Perspectives

Thanksgiving en Amérique: Des files d'attente pour les denrées alimentaires et des expulsions en masse à mesure que les prestations expirent

À l’approche de la fête de Thanksgiving (l’Action de grâce) aux États-Unis, une catastrophe sociale se déroule dans toute l’Amérique à une échelle jamais vue depuis la Grande Dépression des années 1930.

En date de dimanche, on totalisait plus de 12,2 millions de cas confirmés de COVID-19 aux États-Unis et près de 257.000 décès. La semaine dernière, on a enregistré une moyenne de plus de 170.000 cas par jour, soit une augmentation de 59 pour cent par rapport à la moyenne des deux semaines précédentes.

Les hôpitaux sont débordés par l’augmentation du nombre de cas. Des milliers d’infirmières dans les hôpitaux du pays ont contracté le virus, ce qui entraîne un manque de personnel dans les hôpitaux et met les soins aux patients en danger. À El Paso, au Texas, on a mobilisé une unité de 36 soldats de la Garde nationale pour travailler sur un arriéré de près de 240 corps, victimes de COVID-19, à la morgue du comté. Les corps seront chargés dans des camions frigorifiques.
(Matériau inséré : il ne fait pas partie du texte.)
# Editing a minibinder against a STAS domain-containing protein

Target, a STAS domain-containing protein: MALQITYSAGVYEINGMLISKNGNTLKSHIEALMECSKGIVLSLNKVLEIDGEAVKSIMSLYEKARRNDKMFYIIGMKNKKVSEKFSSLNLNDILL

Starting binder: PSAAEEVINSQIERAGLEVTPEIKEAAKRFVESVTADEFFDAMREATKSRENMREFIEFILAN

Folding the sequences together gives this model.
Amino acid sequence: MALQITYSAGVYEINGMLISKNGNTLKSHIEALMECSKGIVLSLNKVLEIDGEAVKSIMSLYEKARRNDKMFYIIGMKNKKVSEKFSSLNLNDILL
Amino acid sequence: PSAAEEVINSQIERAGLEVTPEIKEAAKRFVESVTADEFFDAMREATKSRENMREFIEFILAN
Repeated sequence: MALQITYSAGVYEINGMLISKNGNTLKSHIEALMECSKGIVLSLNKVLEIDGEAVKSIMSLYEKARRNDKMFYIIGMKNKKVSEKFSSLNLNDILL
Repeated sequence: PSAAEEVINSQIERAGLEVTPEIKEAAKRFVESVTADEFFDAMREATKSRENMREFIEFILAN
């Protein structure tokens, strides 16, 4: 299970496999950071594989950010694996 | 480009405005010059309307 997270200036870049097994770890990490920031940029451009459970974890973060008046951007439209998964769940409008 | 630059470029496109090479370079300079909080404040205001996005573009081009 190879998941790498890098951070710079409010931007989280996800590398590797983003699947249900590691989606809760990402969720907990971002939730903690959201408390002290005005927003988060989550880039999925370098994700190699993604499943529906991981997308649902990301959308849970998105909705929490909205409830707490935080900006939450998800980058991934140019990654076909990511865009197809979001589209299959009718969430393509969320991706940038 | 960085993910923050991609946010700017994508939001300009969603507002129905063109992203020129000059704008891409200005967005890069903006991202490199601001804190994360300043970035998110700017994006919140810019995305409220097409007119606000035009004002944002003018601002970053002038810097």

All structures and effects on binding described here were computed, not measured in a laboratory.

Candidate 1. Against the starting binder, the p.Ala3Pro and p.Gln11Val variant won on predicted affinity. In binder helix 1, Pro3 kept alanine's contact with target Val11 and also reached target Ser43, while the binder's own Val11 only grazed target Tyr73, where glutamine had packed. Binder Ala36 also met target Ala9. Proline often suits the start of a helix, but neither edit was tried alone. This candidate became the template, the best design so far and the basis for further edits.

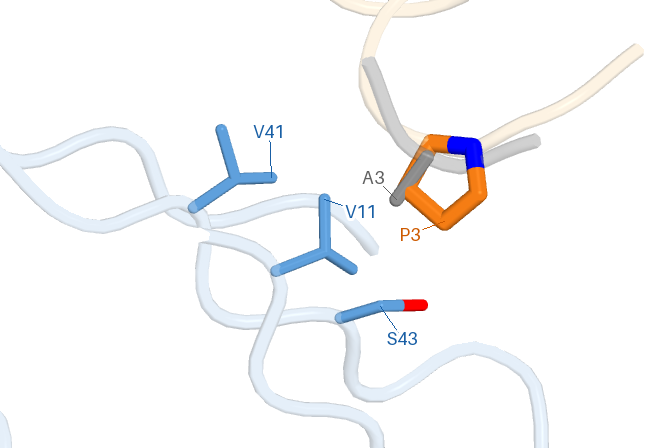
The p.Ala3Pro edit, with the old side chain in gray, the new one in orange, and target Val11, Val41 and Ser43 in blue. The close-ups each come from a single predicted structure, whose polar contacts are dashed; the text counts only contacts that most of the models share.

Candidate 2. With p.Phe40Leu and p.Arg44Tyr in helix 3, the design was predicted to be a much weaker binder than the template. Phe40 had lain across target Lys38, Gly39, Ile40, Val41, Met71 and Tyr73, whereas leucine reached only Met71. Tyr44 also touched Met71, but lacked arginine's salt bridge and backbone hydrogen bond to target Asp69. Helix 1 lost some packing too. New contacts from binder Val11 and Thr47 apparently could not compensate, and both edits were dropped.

Le projet Marshall, un site web journalistique à but non lucratif, rapporte qu’au 17 novembre, au moins 197.659 détenus dans les prisons d’État et locales avaient contracté le virus et 1.454 en étaient morts. C’est un chiffre probablement sous-estimé en raison du manque de reportages.
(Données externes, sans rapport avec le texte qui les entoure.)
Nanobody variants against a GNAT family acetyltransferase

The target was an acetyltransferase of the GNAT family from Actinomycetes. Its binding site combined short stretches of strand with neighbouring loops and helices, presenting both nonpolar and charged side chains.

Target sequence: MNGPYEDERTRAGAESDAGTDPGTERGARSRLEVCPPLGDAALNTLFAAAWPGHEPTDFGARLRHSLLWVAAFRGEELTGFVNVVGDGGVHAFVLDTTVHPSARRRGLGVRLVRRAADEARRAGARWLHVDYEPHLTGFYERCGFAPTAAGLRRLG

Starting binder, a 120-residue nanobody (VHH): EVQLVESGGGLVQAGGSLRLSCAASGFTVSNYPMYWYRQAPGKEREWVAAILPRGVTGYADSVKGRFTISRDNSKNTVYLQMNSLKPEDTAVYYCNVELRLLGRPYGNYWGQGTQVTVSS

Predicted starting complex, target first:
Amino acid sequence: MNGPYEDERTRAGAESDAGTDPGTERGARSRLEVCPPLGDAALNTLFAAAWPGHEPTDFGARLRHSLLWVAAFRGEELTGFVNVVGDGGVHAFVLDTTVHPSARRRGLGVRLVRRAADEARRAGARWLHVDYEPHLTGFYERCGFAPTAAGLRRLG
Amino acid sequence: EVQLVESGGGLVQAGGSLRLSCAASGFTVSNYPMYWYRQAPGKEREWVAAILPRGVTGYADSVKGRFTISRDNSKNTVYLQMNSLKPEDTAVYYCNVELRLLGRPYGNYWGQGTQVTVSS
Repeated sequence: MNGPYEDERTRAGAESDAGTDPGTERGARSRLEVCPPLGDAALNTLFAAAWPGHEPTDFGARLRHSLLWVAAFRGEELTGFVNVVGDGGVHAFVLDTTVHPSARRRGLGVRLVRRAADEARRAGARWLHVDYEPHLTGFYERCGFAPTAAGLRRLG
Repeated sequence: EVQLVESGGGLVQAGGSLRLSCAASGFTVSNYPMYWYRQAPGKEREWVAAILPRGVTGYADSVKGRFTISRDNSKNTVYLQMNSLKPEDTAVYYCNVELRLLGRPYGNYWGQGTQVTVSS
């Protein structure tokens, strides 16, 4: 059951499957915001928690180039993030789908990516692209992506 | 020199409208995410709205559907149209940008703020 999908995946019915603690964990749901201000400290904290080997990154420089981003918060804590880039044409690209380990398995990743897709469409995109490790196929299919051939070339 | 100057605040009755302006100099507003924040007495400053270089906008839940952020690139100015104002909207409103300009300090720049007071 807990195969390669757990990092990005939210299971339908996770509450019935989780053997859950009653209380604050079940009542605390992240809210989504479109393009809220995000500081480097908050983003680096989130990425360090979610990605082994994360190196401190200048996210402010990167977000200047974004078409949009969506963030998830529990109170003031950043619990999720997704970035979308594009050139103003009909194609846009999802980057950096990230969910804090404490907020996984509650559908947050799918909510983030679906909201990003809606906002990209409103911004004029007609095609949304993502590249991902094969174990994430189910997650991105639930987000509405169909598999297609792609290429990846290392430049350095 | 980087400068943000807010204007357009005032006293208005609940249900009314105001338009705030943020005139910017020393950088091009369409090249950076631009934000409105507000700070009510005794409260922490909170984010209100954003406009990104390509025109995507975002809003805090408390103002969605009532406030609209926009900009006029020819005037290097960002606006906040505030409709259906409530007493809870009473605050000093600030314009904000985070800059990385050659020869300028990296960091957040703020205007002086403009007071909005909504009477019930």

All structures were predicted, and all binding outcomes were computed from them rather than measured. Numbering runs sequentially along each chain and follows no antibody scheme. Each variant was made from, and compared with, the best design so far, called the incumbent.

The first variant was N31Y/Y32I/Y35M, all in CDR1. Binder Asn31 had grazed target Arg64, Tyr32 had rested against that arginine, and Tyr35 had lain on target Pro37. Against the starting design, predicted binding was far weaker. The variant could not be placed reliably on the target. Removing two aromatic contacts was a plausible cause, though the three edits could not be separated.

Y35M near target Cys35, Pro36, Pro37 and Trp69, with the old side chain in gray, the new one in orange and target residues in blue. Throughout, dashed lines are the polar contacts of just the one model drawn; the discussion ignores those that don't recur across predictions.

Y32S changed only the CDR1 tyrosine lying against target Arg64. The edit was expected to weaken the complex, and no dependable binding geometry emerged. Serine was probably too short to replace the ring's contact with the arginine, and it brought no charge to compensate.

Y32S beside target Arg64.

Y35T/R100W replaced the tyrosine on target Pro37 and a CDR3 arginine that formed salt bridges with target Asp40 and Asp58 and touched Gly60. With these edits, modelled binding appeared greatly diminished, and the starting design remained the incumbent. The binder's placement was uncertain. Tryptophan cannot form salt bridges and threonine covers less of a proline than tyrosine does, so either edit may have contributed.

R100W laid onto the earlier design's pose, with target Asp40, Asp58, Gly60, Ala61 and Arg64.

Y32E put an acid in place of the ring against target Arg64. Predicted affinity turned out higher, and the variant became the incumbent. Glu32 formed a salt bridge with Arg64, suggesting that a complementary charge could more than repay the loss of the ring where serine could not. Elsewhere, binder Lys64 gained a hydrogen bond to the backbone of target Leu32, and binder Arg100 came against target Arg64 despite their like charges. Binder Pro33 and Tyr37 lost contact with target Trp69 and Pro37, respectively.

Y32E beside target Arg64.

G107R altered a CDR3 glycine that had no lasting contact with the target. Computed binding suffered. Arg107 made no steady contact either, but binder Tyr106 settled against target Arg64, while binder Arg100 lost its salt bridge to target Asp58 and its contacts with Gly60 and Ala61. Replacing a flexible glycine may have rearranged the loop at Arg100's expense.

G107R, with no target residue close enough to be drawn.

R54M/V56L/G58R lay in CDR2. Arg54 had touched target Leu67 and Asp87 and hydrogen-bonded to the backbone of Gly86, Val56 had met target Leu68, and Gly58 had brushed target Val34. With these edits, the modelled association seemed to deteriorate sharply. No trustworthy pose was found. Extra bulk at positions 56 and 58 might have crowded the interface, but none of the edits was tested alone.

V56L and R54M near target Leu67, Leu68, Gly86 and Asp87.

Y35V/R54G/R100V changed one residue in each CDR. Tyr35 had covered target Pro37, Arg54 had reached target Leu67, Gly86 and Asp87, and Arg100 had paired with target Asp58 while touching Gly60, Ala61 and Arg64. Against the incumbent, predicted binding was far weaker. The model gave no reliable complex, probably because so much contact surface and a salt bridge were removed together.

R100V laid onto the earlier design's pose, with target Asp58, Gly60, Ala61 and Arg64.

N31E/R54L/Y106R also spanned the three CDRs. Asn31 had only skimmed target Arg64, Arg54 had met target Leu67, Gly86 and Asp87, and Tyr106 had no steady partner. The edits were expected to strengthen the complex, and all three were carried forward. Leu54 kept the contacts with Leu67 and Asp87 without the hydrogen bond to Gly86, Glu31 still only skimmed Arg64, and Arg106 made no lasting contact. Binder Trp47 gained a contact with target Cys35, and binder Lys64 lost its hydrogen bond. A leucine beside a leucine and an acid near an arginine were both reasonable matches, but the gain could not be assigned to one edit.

Alors que l’augmentation des hospitalisations se poursuit sans relâche, les familles de la classe ouvrière à travers le pays sont confrontées à une crise de faim et de pauvreté, parallèlement à la maladie et à la mort causées par la pandémie. Des dizaines de millions de travailleurs ont perdu leur emploi ou sont touchés par des réductions de salaire ou d’heures de travail.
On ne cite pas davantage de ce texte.